Spanish competition regulator CNMC has fined collecting society SGAE €6.5 million after ruling that the way it structures its licences for radio and TV broadcasters in the country breaches competition law.
The regulator says that the Spanish society set up its licensing system so that most broadcasters have to accept a flat rate licence. This means that what they pay SGAE is not “related to the actual use they make of its repertoire, both in terms of the number of works and the intensity of their use”.
That is unfair on the broadcasters, CNMC says, but also makes it difficult for smaller rival societies to get radio and TV companies to the negotiating table. Because if a broadcaster gets a licence from another society and uses music from its repertoire, and therefore less music from the SGAE repertoire, what it has to pay to SGAE stays the same.
This is all super relevant in Spain because there is now a second song rights collecting society in the country, Unison, which competes for songwriter and publisher members. Unison launched in 2017 capitalising on changes in European law that sought to bring about more competition into the collective licensing marketplace across Europe.
At the time SGAE was embroiled in various controversies about the society's governance and, more specifically, how it was distributing broadcast royalties.
This made shifting over to Unison attractive for many Spanish writers and publishers. However, Unison has claimed, SGAE put in place anticompetitive measures to make it unnecessarily difficult for members to move their rights to the new society, and for Unison to negotiate licensing deals with users of its repertoire.
CNMC previously ruled that SGAE’s attempts to make it difficult for members to switch to Unison were indeed anticompetitive, fining the society €2.95 million. Unison also successfully sued for damages in relation to that conduct, a ruling that was upheld on appeal earlier this year.

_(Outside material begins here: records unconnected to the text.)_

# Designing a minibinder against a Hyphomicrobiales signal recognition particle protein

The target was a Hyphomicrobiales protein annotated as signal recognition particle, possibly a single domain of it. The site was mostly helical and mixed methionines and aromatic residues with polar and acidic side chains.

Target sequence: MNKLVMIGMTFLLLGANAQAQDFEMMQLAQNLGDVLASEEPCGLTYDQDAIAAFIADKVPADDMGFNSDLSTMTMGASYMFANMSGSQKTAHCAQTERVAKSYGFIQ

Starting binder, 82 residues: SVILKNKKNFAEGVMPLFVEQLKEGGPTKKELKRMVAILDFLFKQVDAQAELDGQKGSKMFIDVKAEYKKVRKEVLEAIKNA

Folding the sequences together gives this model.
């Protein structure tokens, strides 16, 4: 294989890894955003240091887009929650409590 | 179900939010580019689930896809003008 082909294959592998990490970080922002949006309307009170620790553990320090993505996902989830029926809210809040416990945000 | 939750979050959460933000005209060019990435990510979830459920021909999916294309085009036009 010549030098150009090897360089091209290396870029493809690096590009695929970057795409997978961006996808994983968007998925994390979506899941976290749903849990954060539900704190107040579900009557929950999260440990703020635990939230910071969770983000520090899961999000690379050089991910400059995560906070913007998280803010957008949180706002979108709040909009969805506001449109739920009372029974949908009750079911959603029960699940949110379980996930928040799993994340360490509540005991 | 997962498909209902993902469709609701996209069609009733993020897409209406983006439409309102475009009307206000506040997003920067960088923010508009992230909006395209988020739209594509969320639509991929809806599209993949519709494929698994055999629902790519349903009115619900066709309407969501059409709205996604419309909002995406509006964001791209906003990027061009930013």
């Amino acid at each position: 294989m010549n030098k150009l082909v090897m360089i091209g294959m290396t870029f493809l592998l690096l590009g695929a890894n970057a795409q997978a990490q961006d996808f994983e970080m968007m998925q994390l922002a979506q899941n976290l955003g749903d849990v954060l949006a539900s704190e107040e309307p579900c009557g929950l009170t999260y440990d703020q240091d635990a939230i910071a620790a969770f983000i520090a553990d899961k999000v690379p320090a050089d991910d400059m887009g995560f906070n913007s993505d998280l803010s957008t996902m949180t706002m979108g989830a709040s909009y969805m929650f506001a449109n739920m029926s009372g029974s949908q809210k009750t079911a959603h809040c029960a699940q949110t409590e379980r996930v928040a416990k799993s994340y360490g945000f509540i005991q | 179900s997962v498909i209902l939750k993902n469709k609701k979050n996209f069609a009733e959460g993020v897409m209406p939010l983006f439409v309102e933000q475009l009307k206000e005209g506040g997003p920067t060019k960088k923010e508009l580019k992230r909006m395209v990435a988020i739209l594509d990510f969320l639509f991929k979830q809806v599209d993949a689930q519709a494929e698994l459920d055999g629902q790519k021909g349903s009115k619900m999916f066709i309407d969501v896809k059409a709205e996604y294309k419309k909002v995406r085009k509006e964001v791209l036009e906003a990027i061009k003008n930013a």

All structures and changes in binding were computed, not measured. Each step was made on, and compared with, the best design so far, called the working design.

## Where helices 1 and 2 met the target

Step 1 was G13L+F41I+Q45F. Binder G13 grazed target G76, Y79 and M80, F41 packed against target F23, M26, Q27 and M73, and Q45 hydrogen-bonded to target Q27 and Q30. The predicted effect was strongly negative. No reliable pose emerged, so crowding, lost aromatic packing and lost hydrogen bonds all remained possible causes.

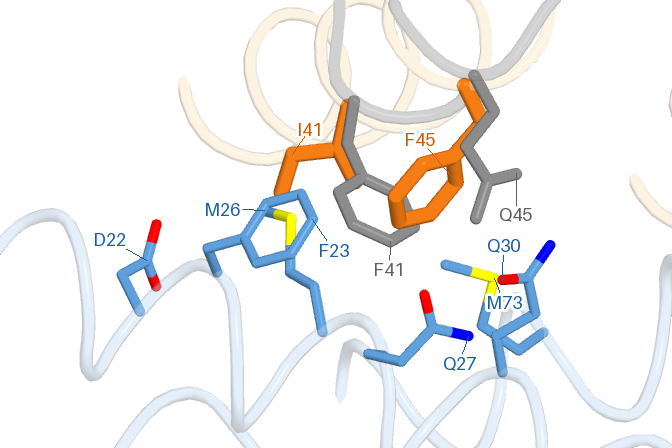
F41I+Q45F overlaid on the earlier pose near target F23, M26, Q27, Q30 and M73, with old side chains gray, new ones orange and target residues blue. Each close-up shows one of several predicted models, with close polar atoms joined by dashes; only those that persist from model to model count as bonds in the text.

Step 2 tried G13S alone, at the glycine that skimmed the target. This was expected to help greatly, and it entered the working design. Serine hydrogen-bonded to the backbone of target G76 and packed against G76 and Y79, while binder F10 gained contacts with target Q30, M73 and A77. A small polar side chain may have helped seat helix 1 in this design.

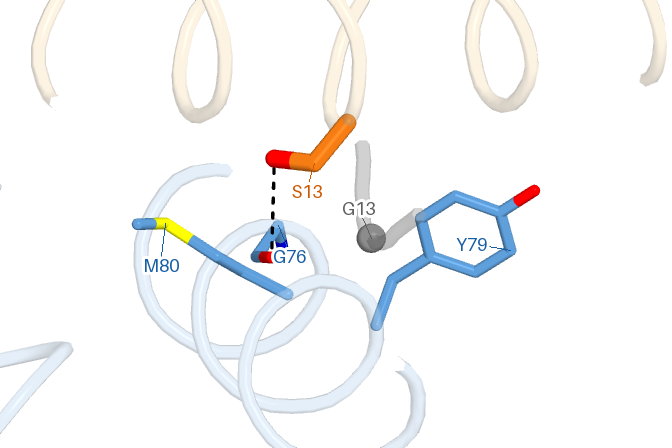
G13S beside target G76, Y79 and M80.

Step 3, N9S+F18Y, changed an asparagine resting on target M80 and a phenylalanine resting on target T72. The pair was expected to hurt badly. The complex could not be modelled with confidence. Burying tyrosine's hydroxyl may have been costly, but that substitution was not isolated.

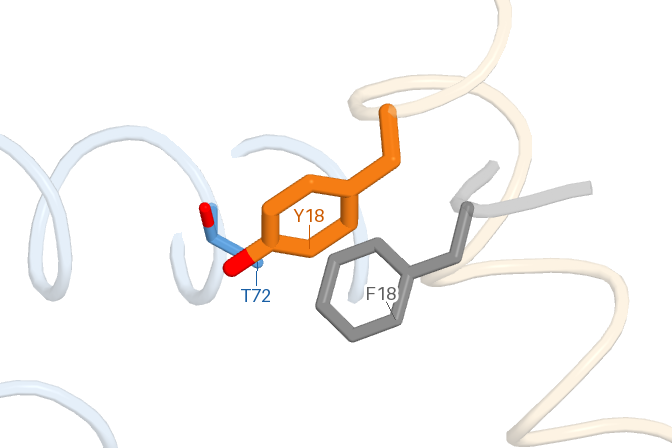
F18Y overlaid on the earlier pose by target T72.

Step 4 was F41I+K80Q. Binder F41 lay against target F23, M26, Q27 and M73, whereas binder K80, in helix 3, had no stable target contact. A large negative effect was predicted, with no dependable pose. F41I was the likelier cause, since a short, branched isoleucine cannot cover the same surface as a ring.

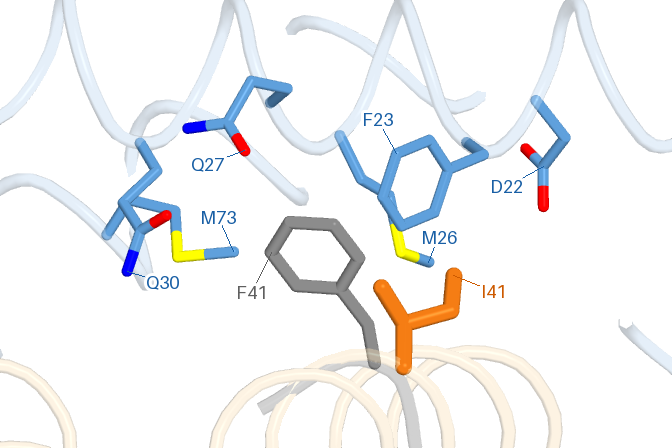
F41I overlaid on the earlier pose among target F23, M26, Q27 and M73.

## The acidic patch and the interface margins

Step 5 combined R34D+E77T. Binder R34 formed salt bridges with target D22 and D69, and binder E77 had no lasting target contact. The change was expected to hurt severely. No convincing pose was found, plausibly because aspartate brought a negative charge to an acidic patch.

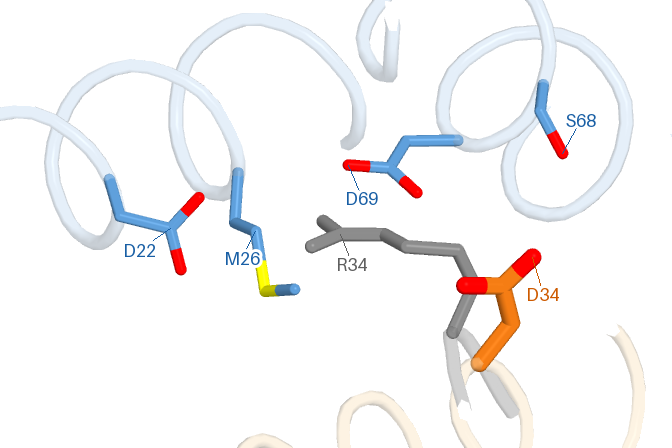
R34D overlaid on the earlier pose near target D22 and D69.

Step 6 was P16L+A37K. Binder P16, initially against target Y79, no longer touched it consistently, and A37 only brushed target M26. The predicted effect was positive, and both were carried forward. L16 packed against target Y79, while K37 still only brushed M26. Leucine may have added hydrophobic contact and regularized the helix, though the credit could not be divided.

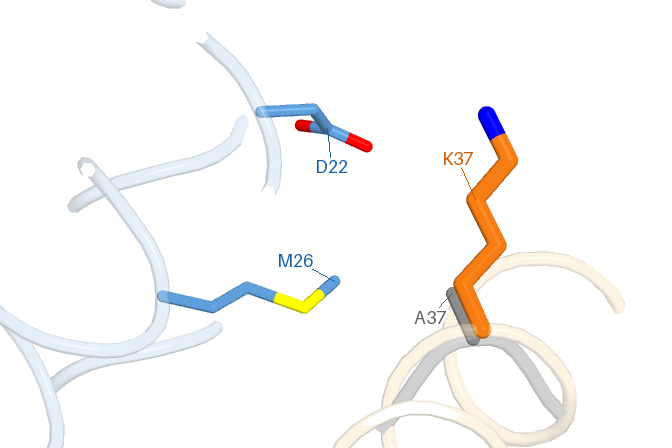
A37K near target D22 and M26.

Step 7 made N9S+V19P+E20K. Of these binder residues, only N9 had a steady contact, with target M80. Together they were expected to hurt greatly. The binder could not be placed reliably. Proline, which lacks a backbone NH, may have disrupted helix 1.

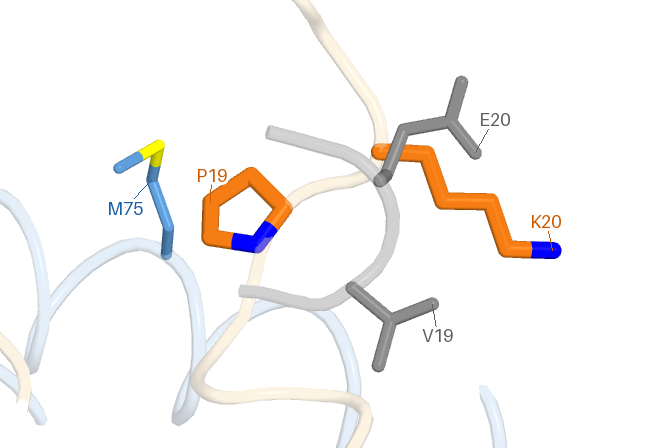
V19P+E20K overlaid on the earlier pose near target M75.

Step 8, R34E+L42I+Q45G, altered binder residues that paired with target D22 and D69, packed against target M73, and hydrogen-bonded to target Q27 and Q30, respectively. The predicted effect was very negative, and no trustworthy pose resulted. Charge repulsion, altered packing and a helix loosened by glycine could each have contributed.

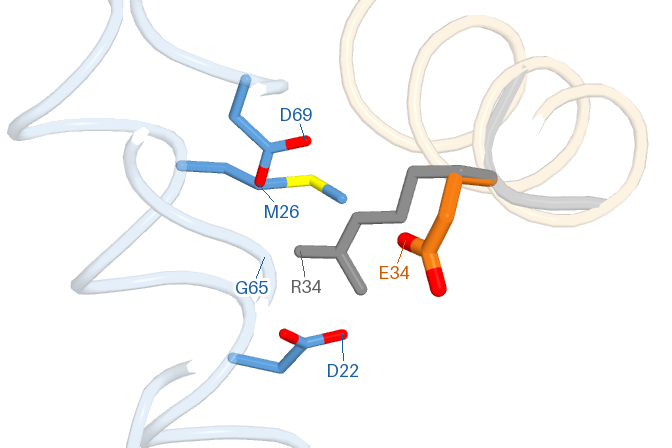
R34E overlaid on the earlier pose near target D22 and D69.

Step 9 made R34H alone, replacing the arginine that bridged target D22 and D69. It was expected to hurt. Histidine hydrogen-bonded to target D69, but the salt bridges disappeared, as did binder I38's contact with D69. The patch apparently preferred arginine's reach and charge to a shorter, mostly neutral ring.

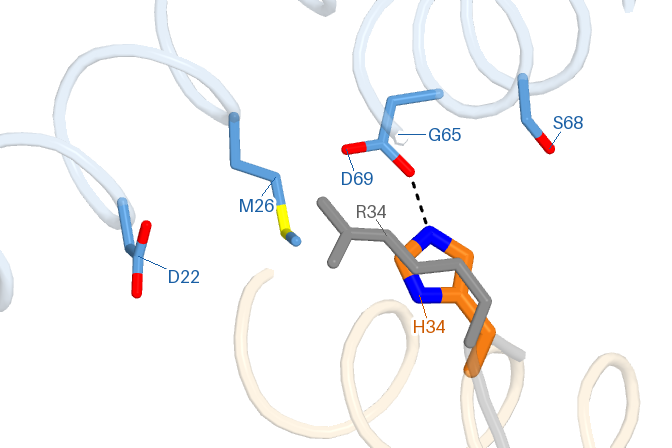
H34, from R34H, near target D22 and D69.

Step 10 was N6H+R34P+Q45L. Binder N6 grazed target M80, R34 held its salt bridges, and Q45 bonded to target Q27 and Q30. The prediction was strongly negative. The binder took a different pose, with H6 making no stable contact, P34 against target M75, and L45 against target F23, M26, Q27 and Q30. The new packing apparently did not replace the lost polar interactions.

The separate CNMC investigation into SGAE’s broadcast licensing was launched in 2022. In its findings, the regulator also criticises SGAE for “presenting its musical repertoire to users as universal” and “offering guarantees of indemnity against possible claims from third parties for the use of rights not belonging to its repertoire”. Those practices also reduce the incentive for broadcasters to negotiate licences with Unison, the CNMC concludes.
Welcoming the ruling, Unison says “with this new resolution, the CNMC confirms that SGAE has been abusing its dominant position continuously since 2016, imposing and maintaining significant barriers to entry for new operators”. The new ruling should force SGAE to change its broadcast licensing model otherwise it will be subject to additional fines.